In the preamble to her voluminous report calling for the establishment of child protection services on the common base of benevolence, the president of the special commission, Régine Laurent, wrote directly to the little girl, whom she had named Ti – Lilly. “Your death has carved a deep furrow in the heart of our society,” she wrote. As a society, in fact, on what can our certainties rest after a drama of such magnitude has played out before our numb eyes? It is around this question that decision-makers have been busy working since the story of the little girl, who was very well known to child protection services from her early days, horrified Quebec. It must be said: the actions taken to date are encouraging, and testify to a real shock, which will apparently not go unanswered. Let’s hope so.

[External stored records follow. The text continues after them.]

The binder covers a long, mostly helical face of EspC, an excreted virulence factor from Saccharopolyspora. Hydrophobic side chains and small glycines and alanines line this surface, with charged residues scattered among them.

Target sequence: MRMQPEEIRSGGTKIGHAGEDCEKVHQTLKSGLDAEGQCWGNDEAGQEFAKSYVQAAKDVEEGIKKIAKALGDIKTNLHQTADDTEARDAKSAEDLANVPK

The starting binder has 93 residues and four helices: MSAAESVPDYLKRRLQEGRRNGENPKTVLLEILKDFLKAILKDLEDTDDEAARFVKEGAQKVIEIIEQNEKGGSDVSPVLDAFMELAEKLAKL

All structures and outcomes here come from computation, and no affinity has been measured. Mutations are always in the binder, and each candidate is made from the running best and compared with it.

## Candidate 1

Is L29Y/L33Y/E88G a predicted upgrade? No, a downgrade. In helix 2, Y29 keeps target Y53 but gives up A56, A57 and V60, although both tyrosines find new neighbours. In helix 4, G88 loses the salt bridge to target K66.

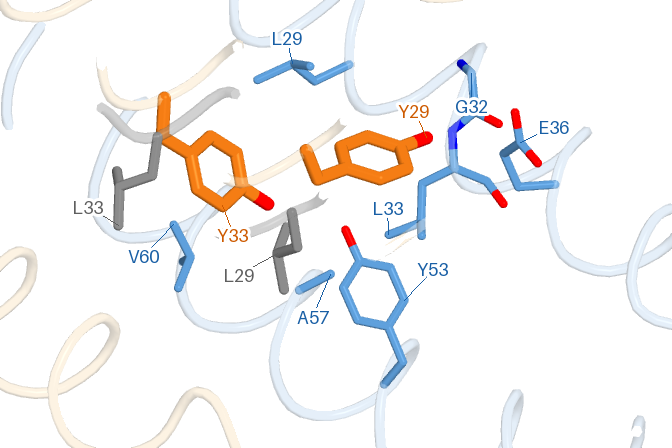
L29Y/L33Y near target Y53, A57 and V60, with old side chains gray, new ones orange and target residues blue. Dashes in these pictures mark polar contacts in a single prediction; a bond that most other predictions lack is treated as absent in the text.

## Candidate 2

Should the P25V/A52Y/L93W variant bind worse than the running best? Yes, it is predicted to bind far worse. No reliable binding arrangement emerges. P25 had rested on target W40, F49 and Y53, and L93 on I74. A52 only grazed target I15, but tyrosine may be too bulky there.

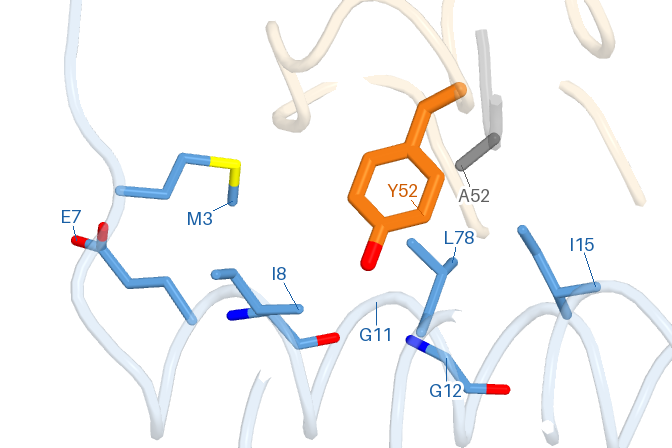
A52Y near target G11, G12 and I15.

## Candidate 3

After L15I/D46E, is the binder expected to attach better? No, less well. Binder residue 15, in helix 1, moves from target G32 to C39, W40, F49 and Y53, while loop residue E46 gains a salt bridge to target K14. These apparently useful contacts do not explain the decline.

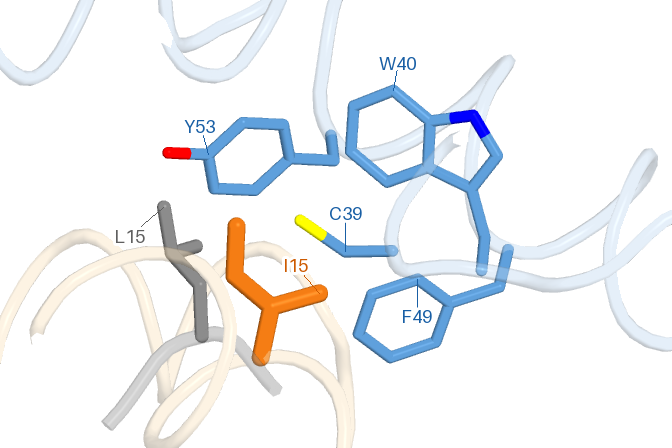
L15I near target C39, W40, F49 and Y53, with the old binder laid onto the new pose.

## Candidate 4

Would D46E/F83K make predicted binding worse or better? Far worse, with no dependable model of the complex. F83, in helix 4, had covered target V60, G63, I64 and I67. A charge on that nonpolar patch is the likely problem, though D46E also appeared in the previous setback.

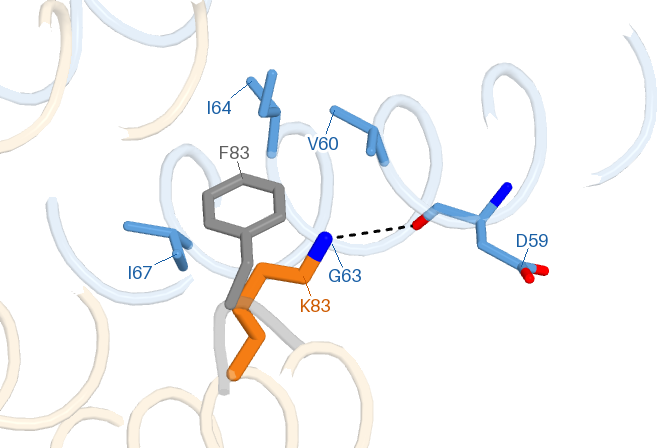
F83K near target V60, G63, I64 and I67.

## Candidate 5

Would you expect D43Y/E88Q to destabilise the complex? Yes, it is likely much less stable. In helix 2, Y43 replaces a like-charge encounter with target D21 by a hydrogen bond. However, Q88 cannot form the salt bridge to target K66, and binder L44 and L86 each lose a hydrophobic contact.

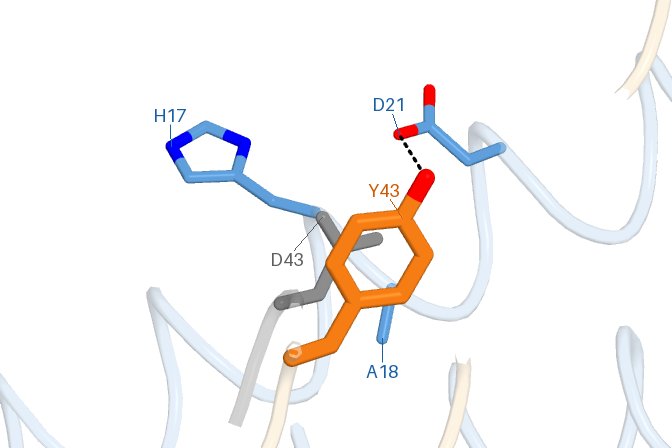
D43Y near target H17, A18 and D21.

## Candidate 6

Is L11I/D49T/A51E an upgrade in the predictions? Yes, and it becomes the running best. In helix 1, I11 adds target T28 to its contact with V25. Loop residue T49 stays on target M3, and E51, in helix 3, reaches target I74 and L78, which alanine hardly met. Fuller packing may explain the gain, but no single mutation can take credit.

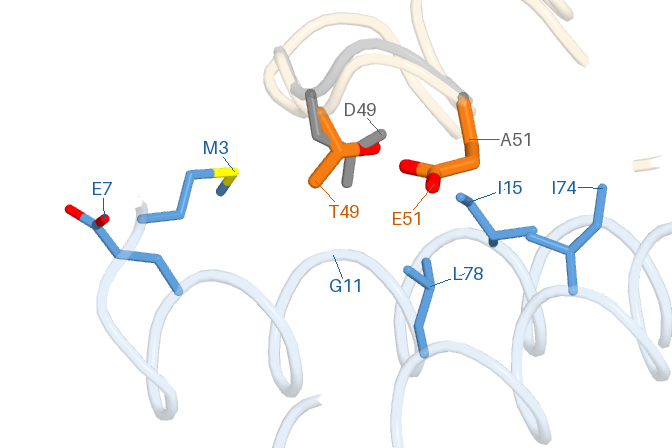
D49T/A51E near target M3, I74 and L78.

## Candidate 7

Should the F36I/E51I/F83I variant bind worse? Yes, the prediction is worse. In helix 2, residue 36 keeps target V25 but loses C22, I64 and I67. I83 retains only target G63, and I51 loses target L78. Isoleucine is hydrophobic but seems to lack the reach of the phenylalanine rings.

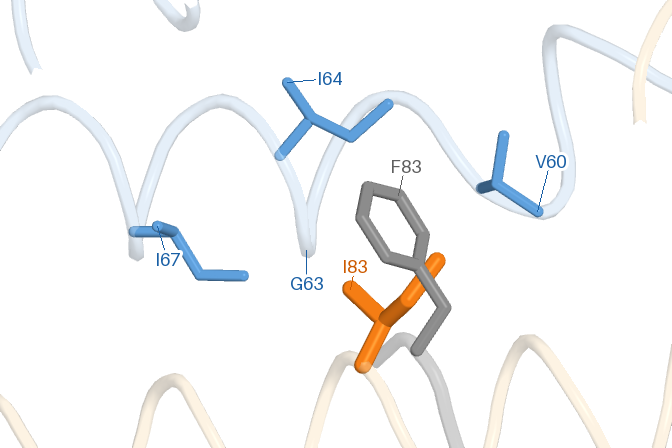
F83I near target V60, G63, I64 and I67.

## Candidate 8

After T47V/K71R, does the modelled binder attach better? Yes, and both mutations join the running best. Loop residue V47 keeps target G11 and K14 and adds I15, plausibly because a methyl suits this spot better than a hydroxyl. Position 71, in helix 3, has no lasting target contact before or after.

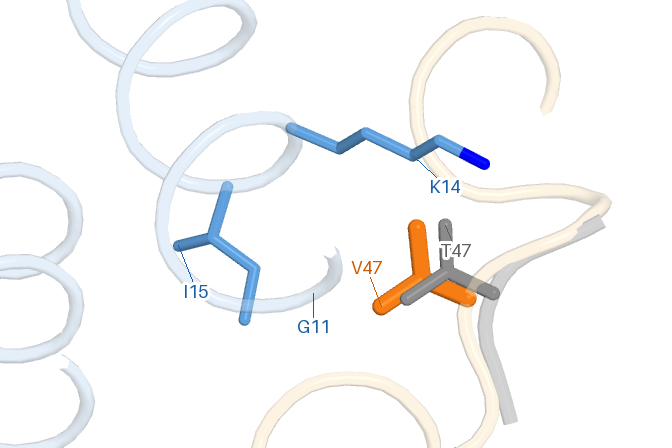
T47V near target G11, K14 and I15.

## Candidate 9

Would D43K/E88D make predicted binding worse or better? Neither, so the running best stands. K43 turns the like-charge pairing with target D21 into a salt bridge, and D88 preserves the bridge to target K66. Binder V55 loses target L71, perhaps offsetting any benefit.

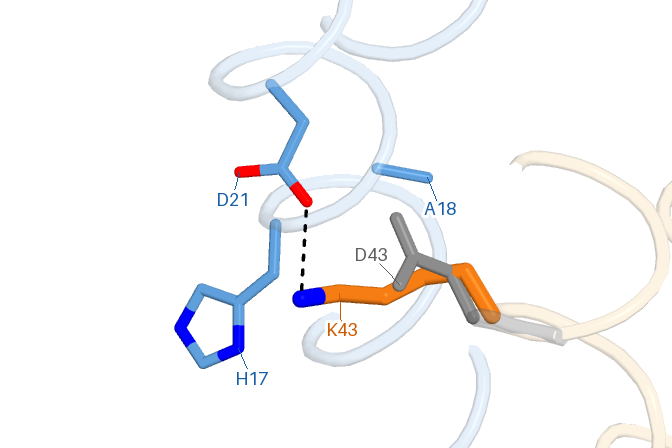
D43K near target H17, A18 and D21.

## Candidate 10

A national director of the Youth Protection Directorate has been appointed by Quebec. This is Catherine Lemay, who has been in office since March 2021. This request was part of the very first emergency proposals formulated by the special commission to counter the lack of homogeneity and the absence of an overall vision posed on the network. Dismayed by the isolation of the DYPs, where tragedies are breaking out everywhere, not just in Granby, the Commission has called for the end of piecemeal management, without any apparent constant, apart from the inability to diligently carry out a mission. protection of the most vulnerable children.
Additional resources were also announced to strengthen front-line services for children in difficulty. We cannot stress enough the importance of this entry route into the nerve center of prevention. In addition to providing direct tools to those working in the fields of school, daycare and health, this strengthening should reduce one of the phenomena most criticized by the Laurent commission, namely the fact that the DPJ has become the all-and-nothing report trunk, from the tragic to the least serious, without any discernment. By reducing the pressure in this way and by restoring the DYP’s status of “intensive care” for child protection, Quebec hopes to lighten too heavy a burden.

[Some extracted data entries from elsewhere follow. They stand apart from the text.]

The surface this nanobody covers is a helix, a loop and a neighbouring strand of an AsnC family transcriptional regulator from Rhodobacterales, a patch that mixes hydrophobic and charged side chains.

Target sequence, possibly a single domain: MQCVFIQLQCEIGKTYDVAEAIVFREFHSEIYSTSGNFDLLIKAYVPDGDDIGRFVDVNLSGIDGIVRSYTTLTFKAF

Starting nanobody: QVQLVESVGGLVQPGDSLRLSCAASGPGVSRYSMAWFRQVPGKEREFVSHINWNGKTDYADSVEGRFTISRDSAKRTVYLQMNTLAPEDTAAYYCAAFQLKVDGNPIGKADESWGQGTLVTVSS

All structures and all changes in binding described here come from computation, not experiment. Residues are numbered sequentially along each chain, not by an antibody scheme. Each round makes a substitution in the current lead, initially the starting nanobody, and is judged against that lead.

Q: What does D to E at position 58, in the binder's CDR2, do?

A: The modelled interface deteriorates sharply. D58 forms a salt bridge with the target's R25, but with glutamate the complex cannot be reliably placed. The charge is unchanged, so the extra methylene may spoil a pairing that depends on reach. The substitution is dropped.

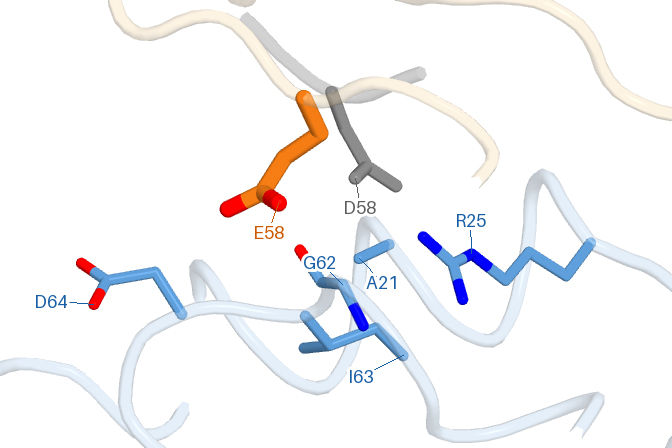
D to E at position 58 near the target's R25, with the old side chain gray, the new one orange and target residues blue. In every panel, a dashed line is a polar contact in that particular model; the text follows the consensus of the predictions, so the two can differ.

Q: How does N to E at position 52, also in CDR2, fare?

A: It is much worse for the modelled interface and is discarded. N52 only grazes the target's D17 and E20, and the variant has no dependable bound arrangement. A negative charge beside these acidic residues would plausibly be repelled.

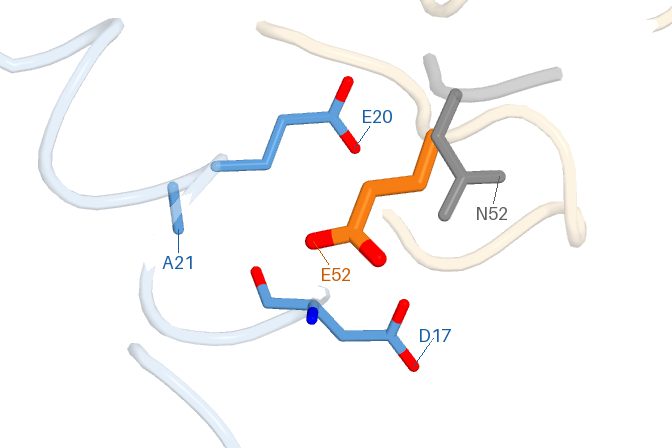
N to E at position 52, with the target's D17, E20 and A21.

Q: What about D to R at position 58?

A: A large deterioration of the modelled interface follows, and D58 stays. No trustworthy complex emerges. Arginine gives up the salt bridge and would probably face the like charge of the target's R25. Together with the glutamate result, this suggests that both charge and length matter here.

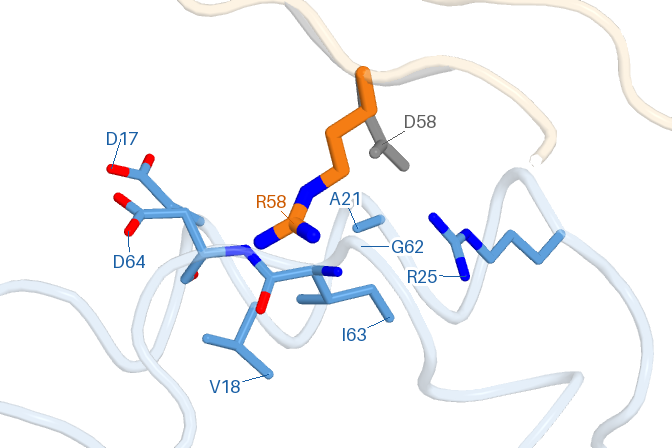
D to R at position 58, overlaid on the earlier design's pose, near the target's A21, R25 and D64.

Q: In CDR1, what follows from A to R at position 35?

More recently, the Minister for Health and Social Services, Lionel Carmant, tabled Bill 15, intended to refocus the Youth Protection Act around the crucial principle of the primacy of the best interests of the child. . What should have been obvious suffered from some confusion at the time of interpretation. By modifying the wording of the preamble to the Act, we hope to correct some of the mistakes that have made the interests of parents take precedence over those of their child, sometimes with terrible consequences. The bill also corrects another drift by relaxing the rules of confidentiality around the file of a child reported to the DYP, which will facilitate the sharing of information deemed crucial for a complete understanding and an effective intervention.

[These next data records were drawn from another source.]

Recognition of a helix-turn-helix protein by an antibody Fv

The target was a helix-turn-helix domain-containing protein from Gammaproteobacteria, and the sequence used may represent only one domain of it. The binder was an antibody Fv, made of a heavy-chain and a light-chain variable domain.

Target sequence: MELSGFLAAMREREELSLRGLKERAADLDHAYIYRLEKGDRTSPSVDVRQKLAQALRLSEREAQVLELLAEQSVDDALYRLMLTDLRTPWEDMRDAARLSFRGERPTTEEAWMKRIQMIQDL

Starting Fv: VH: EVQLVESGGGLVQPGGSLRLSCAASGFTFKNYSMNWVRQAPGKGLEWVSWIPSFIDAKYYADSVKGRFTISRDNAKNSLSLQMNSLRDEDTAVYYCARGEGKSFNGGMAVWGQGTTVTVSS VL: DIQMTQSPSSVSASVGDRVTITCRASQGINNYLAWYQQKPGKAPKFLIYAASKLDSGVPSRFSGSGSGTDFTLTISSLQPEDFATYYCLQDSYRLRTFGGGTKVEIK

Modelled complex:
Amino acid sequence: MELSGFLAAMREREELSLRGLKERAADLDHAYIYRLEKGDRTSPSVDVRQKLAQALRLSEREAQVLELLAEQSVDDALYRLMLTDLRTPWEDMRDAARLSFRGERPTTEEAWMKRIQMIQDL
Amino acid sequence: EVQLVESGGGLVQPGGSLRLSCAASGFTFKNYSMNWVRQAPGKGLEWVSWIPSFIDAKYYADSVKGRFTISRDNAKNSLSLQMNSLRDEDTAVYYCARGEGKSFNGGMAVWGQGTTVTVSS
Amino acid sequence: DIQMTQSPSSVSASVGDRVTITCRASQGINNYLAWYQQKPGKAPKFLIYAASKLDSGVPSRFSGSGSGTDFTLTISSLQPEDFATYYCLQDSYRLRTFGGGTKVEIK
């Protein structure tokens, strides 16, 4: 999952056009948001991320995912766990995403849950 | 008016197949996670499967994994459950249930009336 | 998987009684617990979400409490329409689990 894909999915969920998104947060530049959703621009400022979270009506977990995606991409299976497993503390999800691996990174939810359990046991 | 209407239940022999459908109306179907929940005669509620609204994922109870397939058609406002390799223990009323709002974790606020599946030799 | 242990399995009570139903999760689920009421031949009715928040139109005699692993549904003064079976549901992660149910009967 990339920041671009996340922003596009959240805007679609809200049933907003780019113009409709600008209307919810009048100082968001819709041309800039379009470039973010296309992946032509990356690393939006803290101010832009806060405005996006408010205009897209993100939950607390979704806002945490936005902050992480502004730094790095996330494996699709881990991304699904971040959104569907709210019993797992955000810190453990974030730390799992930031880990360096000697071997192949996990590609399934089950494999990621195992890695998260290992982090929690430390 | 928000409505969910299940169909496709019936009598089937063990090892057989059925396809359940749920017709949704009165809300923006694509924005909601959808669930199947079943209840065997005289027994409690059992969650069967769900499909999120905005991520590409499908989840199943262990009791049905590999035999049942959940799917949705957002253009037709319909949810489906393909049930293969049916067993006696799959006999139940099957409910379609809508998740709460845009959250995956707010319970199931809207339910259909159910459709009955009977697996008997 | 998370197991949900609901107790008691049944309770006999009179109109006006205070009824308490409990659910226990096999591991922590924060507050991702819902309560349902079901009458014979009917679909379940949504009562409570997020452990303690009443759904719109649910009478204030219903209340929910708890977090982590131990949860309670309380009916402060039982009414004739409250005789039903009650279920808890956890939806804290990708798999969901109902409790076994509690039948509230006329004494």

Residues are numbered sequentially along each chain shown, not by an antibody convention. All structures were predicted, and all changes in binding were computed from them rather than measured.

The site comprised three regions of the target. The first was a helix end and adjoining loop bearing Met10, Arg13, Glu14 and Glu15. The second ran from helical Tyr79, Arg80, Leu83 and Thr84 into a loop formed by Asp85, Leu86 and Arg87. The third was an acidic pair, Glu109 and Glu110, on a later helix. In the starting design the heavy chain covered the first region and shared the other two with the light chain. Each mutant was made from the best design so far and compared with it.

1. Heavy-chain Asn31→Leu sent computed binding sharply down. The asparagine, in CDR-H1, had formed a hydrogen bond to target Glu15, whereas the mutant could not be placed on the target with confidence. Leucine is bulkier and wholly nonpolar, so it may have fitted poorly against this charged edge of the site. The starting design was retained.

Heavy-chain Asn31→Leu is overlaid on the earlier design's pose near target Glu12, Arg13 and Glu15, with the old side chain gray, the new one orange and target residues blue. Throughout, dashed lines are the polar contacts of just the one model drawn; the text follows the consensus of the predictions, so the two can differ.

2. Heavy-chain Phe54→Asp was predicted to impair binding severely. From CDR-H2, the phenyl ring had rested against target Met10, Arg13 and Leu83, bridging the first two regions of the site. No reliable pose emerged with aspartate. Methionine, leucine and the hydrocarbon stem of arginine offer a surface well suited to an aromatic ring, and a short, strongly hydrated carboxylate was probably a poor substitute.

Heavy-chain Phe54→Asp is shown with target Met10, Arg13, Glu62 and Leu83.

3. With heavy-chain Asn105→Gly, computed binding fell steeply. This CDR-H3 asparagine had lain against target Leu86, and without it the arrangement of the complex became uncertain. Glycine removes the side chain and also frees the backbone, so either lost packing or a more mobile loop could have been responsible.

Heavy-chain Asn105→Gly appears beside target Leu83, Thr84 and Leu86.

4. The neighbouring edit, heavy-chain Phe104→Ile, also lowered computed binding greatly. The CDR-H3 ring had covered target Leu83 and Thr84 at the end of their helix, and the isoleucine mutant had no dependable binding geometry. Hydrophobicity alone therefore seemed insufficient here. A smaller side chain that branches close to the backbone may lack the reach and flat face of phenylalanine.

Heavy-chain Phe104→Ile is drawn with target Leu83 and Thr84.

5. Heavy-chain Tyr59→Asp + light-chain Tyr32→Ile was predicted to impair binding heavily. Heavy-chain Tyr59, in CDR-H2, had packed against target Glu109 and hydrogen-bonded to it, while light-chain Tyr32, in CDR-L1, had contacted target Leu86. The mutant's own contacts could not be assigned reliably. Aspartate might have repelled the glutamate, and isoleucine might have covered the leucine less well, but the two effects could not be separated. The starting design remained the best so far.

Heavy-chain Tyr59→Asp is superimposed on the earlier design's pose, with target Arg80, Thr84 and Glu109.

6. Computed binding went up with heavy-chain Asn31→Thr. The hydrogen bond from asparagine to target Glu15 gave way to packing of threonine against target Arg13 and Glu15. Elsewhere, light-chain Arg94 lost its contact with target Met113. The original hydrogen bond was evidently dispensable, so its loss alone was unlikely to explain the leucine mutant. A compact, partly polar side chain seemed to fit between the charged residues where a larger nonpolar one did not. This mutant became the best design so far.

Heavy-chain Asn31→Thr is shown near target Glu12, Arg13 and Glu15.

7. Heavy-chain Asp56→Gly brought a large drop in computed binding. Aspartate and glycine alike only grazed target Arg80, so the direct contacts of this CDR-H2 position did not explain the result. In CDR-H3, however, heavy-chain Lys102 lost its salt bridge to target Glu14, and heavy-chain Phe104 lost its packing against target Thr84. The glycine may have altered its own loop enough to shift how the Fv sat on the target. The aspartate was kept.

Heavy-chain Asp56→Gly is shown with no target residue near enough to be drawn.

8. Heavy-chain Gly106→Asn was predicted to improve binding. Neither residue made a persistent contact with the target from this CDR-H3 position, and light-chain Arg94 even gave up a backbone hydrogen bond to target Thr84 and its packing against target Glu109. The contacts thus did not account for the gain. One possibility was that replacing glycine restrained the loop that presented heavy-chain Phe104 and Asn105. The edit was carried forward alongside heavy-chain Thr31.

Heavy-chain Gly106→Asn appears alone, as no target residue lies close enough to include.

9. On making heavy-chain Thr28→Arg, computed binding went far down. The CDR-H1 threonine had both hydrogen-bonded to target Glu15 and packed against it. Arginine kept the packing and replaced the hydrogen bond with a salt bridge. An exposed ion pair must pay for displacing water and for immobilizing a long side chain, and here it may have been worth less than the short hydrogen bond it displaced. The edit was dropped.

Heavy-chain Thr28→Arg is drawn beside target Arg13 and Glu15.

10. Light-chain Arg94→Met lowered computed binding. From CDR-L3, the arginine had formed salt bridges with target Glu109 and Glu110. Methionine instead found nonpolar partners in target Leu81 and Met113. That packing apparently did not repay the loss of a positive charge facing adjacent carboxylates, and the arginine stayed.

All this does not, however, remedy one of the biggest problems facing the child protection network, with the exodus and worrying exhaustion of troops active in the field of neglect. More than a shortage of manpower, it is a disaffection of its burnt staff and overwhelmed by the scale of the task – and the clear impression of not being able to meet the immensity of needs – that the minister and the national director of the DPJ must tackle urgently, hoping that the political measures put in place will quickly have a concrete effect on the ground, where everything is played out.